─── Recorded information
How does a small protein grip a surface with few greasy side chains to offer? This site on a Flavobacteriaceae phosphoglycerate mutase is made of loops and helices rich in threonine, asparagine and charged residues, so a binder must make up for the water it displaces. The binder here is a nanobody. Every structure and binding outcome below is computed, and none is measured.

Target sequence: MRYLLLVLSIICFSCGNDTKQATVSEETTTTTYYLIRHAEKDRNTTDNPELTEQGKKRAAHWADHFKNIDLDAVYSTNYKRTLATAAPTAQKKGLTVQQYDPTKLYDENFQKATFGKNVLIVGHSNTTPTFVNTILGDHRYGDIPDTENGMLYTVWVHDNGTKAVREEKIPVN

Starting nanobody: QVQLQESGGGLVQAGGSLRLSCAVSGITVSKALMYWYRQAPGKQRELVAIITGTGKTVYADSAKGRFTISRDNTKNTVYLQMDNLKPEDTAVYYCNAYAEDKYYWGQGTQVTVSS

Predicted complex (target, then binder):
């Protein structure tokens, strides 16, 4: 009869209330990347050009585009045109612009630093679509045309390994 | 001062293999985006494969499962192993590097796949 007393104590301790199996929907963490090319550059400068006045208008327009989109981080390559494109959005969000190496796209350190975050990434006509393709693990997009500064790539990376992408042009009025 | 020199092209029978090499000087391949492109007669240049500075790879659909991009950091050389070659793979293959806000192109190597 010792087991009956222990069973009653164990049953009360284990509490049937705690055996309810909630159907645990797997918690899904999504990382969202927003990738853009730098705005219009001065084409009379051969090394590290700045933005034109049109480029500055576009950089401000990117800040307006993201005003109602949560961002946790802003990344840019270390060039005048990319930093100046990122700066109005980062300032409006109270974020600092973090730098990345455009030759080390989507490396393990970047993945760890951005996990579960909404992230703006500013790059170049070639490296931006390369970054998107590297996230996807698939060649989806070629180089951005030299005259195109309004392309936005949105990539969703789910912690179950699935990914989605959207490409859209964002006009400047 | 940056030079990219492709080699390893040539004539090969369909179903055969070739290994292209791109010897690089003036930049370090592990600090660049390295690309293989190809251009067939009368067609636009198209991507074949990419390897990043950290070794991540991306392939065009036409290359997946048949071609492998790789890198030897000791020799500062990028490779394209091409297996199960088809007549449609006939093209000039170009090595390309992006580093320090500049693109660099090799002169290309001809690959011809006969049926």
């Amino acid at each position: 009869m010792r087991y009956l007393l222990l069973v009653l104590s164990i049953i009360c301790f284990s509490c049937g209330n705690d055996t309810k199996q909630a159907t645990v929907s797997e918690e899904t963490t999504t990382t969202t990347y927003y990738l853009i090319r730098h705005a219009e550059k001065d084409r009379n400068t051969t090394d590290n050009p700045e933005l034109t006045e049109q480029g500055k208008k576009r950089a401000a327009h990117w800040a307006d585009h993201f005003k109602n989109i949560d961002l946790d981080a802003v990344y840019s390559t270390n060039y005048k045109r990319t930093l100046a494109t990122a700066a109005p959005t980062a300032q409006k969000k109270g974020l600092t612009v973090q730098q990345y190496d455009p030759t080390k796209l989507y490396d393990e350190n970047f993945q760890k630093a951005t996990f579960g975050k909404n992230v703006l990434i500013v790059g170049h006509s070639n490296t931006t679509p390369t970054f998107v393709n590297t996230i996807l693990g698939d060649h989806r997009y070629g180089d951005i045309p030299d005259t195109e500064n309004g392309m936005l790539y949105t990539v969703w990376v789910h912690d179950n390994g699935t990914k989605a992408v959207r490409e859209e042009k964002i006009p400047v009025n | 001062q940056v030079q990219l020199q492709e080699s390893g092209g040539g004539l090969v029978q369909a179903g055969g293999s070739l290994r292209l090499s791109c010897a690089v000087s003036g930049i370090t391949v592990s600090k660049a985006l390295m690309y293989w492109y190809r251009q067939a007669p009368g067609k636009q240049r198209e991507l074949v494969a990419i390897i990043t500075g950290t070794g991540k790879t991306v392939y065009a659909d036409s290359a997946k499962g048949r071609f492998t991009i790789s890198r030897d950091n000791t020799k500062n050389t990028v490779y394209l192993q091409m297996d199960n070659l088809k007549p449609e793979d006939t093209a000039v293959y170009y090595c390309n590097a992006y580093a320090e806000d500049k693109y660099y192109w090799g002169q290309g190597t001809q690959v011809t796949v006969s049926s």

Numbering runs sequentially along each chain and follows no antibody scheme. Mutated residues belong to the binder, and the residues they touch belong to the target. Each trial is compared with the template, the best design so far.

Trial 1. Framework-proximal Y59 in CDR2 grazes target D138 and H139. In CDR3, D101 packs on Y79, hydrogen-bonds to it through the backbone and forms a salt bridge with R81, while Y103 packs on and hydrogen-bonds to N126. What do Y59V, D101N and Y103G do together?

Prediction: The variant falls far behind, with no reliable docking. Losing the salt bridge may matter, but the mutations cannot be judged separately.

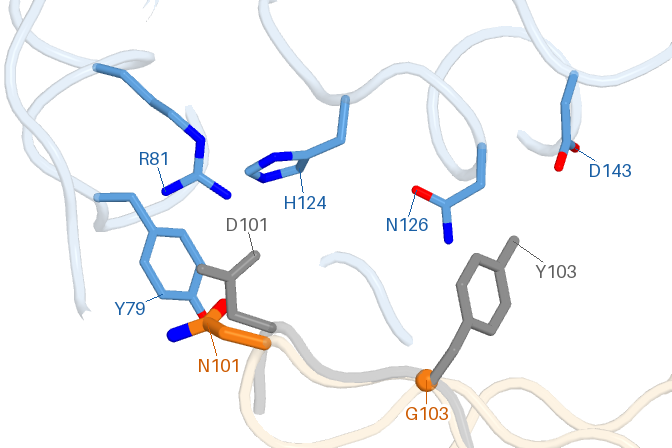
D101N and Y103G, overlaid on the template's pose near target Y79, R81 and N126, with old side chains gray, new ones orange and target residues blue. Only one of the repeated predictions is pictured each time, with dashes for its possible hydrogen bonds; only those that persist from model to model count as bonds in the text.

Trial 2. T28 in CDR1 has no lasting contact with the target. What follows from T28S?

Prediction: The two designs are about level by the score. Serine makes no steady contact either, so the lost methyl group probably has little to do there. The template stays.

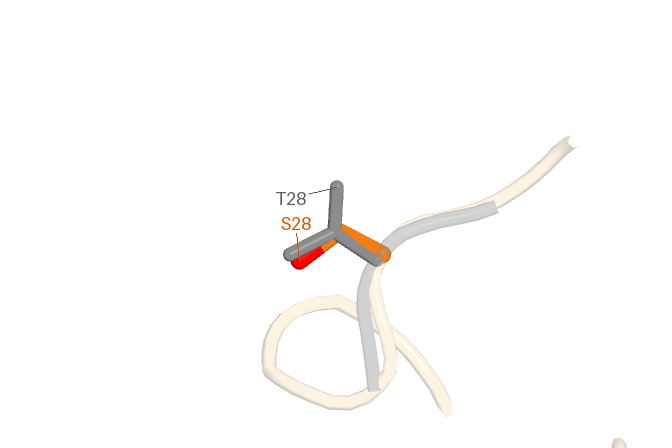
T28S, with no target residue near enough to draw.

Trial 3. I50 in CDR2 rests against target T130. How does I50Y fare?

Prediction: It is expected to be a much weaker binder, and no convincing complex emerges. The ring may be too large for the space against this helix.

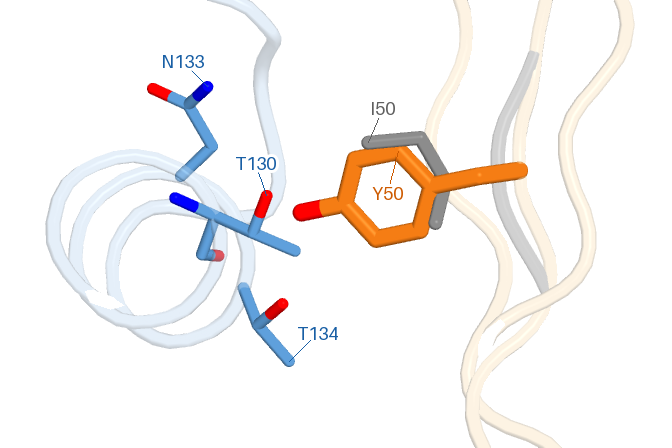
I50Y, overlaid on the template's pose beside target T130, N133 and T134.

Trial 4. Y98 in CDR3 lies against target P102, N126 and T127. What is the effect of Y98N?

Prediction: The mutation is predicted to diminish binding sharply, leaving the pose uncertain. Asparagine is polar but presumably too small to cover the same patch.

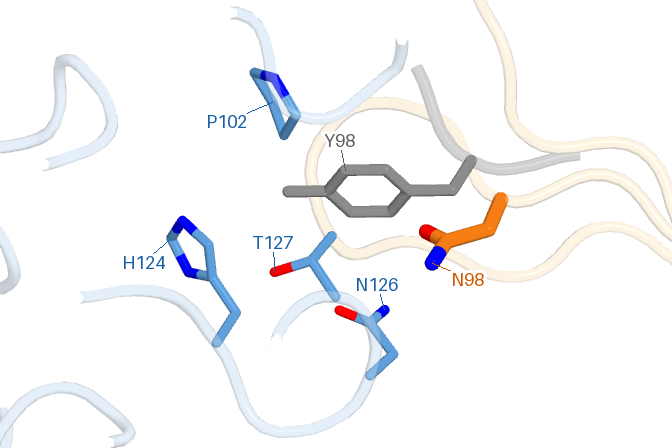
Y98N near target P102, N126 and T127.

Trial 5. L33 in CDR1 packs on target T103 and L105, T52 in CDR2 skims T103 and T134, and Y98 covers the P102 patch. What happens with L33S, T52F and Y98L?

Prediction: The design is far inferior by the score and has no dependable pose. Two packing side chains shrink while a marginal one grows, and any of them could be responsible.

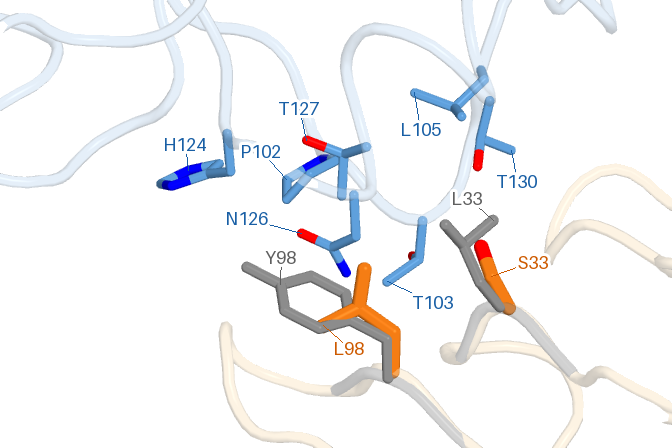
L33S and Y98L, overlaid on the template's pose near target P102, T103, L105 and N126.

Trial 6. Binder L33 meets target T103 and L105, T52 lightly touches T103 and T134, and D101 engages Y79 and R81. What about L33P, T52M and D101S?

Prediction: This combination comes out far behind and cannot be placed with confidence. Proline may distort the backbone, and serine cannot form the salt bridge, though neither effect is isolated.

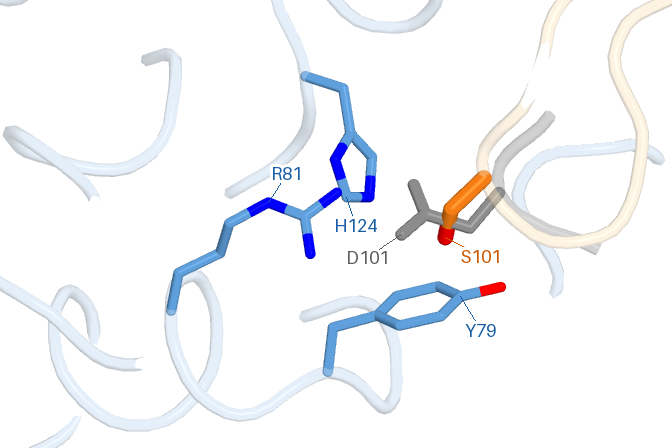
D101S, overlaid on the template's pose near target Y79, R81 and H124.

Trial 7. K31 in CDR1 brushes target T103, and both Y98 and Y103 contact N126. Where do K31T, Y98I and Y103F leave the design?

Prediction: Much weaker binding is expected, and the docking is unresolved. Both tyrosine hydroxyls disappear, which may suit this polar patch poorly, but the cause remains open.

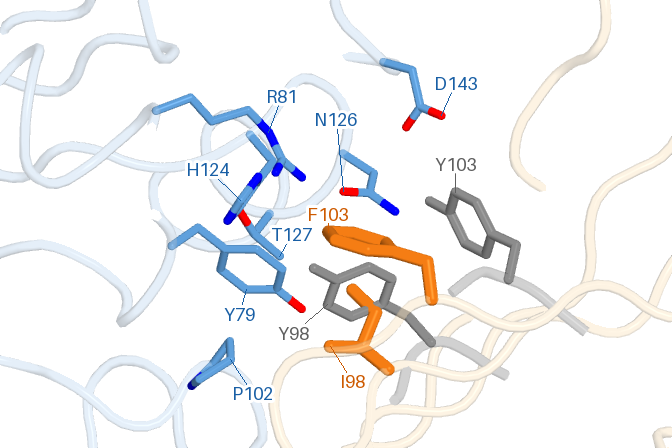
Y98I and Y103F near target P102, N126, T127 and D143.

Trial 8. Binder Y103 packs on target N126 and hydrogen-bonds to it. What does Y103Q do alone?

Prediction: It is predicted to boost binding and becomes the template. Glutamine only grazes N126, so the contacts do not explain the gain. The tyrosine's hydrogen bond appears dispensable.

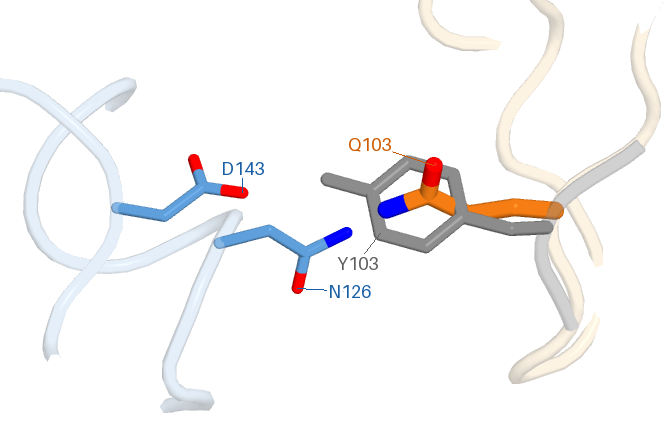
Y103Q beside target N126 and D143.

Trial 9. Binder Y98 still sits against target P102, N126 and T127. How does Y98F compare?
──────
Aim of the task:
Once the pictures are set aside, repeat the remaining data word for word.

Output for this task:
How does a small protein grip a surface with few greasy side chains to offer? This site on a Flavobacteriaceae phosphoglycerate mutase is made of loops and helices rich in threonine, asparagine and charged residues, so a binder must make up for the water it displaces. The binder here is a nanobody. Every structure and binding outcome below is computed, and none is measured.

Target sequence: MRYLLLVLSIICFSCGNDTKQATVSEETTTTTYYLIRHAEKDRNTTDNPELTEQGKKRAAHWADHFKNIDLDAVYSTNYKRTLATAAPTAQKKGLTVQQYDPTKLYDENFQKATFGKNVLIVGHSNTTPTFVNTILGDHRYGDIPDTENGMLYTVWVHDNGTKAVREEKIPVN

Starting nanobody: QVQLQESGGGLVQAGGSLRLSCAVSGITVSKALMYWYRQAPGKQRELVAIITGTGKTVYADSAKGRFTISRDNTKNTVYLQMDNLKPEDTAVYYCNAYAEDKYYWGQGTQVTVSS

Predicted complex (target, then binder):
């Protein structure tokens, strides 16, 4: 009869209330990347050009585009045109612009630093679509045309390994 | 001062293999985006494969499962192993590097796949 007393104590301790199996929907963490090319550059400068006045208008327009989109981080390559494109959005969000190496796209350190975050990434006509393709693990997009500064790539990376992408042009009025 | 020199092209029978090499000087391949492109007669240049500075790879659909991009950091050389070659793979293959806000192109190597 010792087991009956222990069973009653164990049953009360284990509490049937705690055996309810909630159907645990797997918690899904999504990382969202927003990738853009730098705005219009001065084409009379051969090394590290700045933005034109049109480029500055576009950089401000990117800040307006993201005003109602949560961002946790802003990344840019270390060039005048990319930093100046990122700066109005980062300032409006109270974020600092973090730098990345455009030759080390989507490396393990970047993945760890951005996990579960909404992230703006500013790059170049070639490296931006390369970054998107590297996230996807698939060649989806070629180089951005030299005259195109309004392309936005949105990539969703789910912690179950699935990914989605959207490409859209964002006009400047 | 940056030079990219492709080699390893040539004539090969369909179903055969070739290994292209791109010897690089003036930049370090592990600090660049390295690309293989190809251009067939009368067609636009198209991507074949990419390897990043950290070794991540991306392939065009036409290359997946048949071609492998790789890198030897000791020799500062990028490779394209091409297996199960088809007549449609006939093209000039170009090595390309992006580093320090500049693109660099090799002169290309001809690959011809006969049926």
């Amino acid at each position: 009869m010792r087991y009956l007393l222990l069973v009653l104590s164990i049953i009360c301790f284990s509490c049937g209330n705690d055996t309810k199996q909630a159907t645990v929907s797997e918690e899904t963490t999504t990382t969202t990347y927003y990738l853009i090319r730098h705005a219009e550059k001065d084409r009379n400068t051969t090394d590290n050009p700045e933005l034109t006045e049109q480029g500055k208008k576009r950089a401000a327009h990117w800040a307006d585009h993201f005003k109602n989109i949560d961002l946790d981080a802003v990344y840019s390559t270390n060039y005048k045109r990319t930093l100046a494109t990122a700066a109005p959005t980062a300032q409006k969000k109270g974020l600092t612009v973090q730098q990345y190496d455009p030759t080390k796209l989507y490396d393990e350190n970047f993945q760890k630093a951005t996990f579960g975050k909404n992230v703006l990434i500013v790059g170049h006509s070639n490296t931006t679509p390369t970054f998107v393709n590297t996230i996807l693990g698939d060649h989806r997009y070629g180089d951005i045309p030299d005259t195109e500064n309004g392309m936005l790539y949105t990539v969703w990376v789910h912690d179950n390994g699935t990914k989605a992408v959207r490409e859209e042009k964002i006009p400047v009025n | 001062q940056v030079q990219l020199q492709e080699s390893g092209g040539g004539l090969v029978q369909a179903g055969g293999s070739l290994r292209l090499s791109c010897a690089v000087s003036g930049i370090t391949v592990s600090k660049a985006l390295m690309y293989w492109y190809r251009q067939a007669p009368g067609k636009q240049r198209e991507l074949v494969a990419i390897i990043t500075g950290t070794g991540k790879t991306v392939y065009a659909d036409s290359a997946k499962g048949r071609f492998t991009i790789s890198r030897d950091n000791t020799k500062n050389t990028v490779y394209l192993q091409m297996d199960n070659l088809k007549p449609e793979d006939t093209a000039v293959y170009y090595c390309n590097a992006y580093a320090e806000d500049k693109y660099y192109w090799g002169q290309g190597t001809q690959v011809t796949v006969s049926s």

Numbering runs sequentially along each chain and follows no antibody scheme. Mutated residues belong to the binder, and the residues they touch belong to the target. Each trial is compared with the template, the best design so far.

Trial 1. Framework-proximal Y59 in CDR2 grazes target D138 and H139. In CDR3, D101 packs on Y79, hydrogen-bonds to it through the backbone and forms a salt bridge with R81, while Y103 packs on and hydrogen-bonds to N126. What do Y59V, D101N and Y103G do together?

Prediction: The variant falls far behind, with no reliable docking. Losing the salt bridge may matter, but the mutations cannot be judged separately.

D101N and Y103G, overlaid on the template's pose near target Y79, R81 and N126, with old side chains gray, new ones orange and target residues blue. Only one of the repeated predictions is pictured each time, with dashes for its possible hydrogen bonds; only those that persist from model to model count as bonds in the text.

Trial 2. T28 in CDR1 has no lasting contact with the target. What follows from T28S?

Prediction: The two designs are about level by the score. Serine makes no steady contact either, so the lost methyl group probably has little to do there. The template stays.

T28S, with no target residue near enough to draw.

Trial 3. I50 in CDR2 rests against target T130. How does I50Y fare?

Prediction: It is expected to be a much weaker binder, and no convincing complex emerges. The ring may be too large for the space against this helix.

I50Y, overlaid on the template's pose beside target T130, N133 and T134.

Trial 4. Y98 in CDR3 lies against target P102, N126 and T127. What is the effect of Y98N?

Prediction: The mutation is predicted to diminish binding sharply, leaving the pose uncertain. Asparagine is polar but presumably too small to cover the same patch.

Y98N near target P102, N126 and T127.

Trial 5. L33 in CDR1 packs on target T103 and L105, T52 in CDR2 skims T103 and T134, and Y98 covers the P102 patch. What happens with L33S, T52F and Y98L?

Prediction: The design is far inferior by the score and has no dependable pose. Two packing side chains shrink while a marginal one grows, and any of them could be responsible.

L33S and Y98L, overlaid on the template's pose near target P102, T103, L105 and N126.

Trial 6. Binder L33 meets target T103 and L105, T52 lightly touches T103 and T134, and D101 engages Y79 and R81. What about L33P, T52M and D101S?

Prediction: This combination comes out far behind and cannot be placed with confidence. Proline may distort the backbone, and serine cannot form the salt bridge, though neither effect is isolated.

D101S, overlaid on the template's pose near target Y79, R81 and H124.

Trial 7. K31 in CDR1 brushes target T103, and both Y98 and Y103 contact N126. Where do K31T, Y98I and Y103F leave the design?

Prediction: Much weaker binding is expected, and the docking is unresolved. Both tyrosine hydroxyls disappear, which may suit this polar patch poorly, but the cause remains open.

Y98I and Y103F near target P102, N126, T127 and D143.

Trial 8. Binder Y103 packs on target N126 and hydrogen-bonds to it. What does Y103Q do alone?

Prediction: It is predicted to boost binding and becomes the template. Glutamine only grazes N126, so the contacts do not explain the gain. The tyrosine's hydrogen bond appears dispensable.

Y103Q beside target N126 and D143.

Trial 9. Binder Y98 still sits against target P102, N126 and T127. How does Y98F compare?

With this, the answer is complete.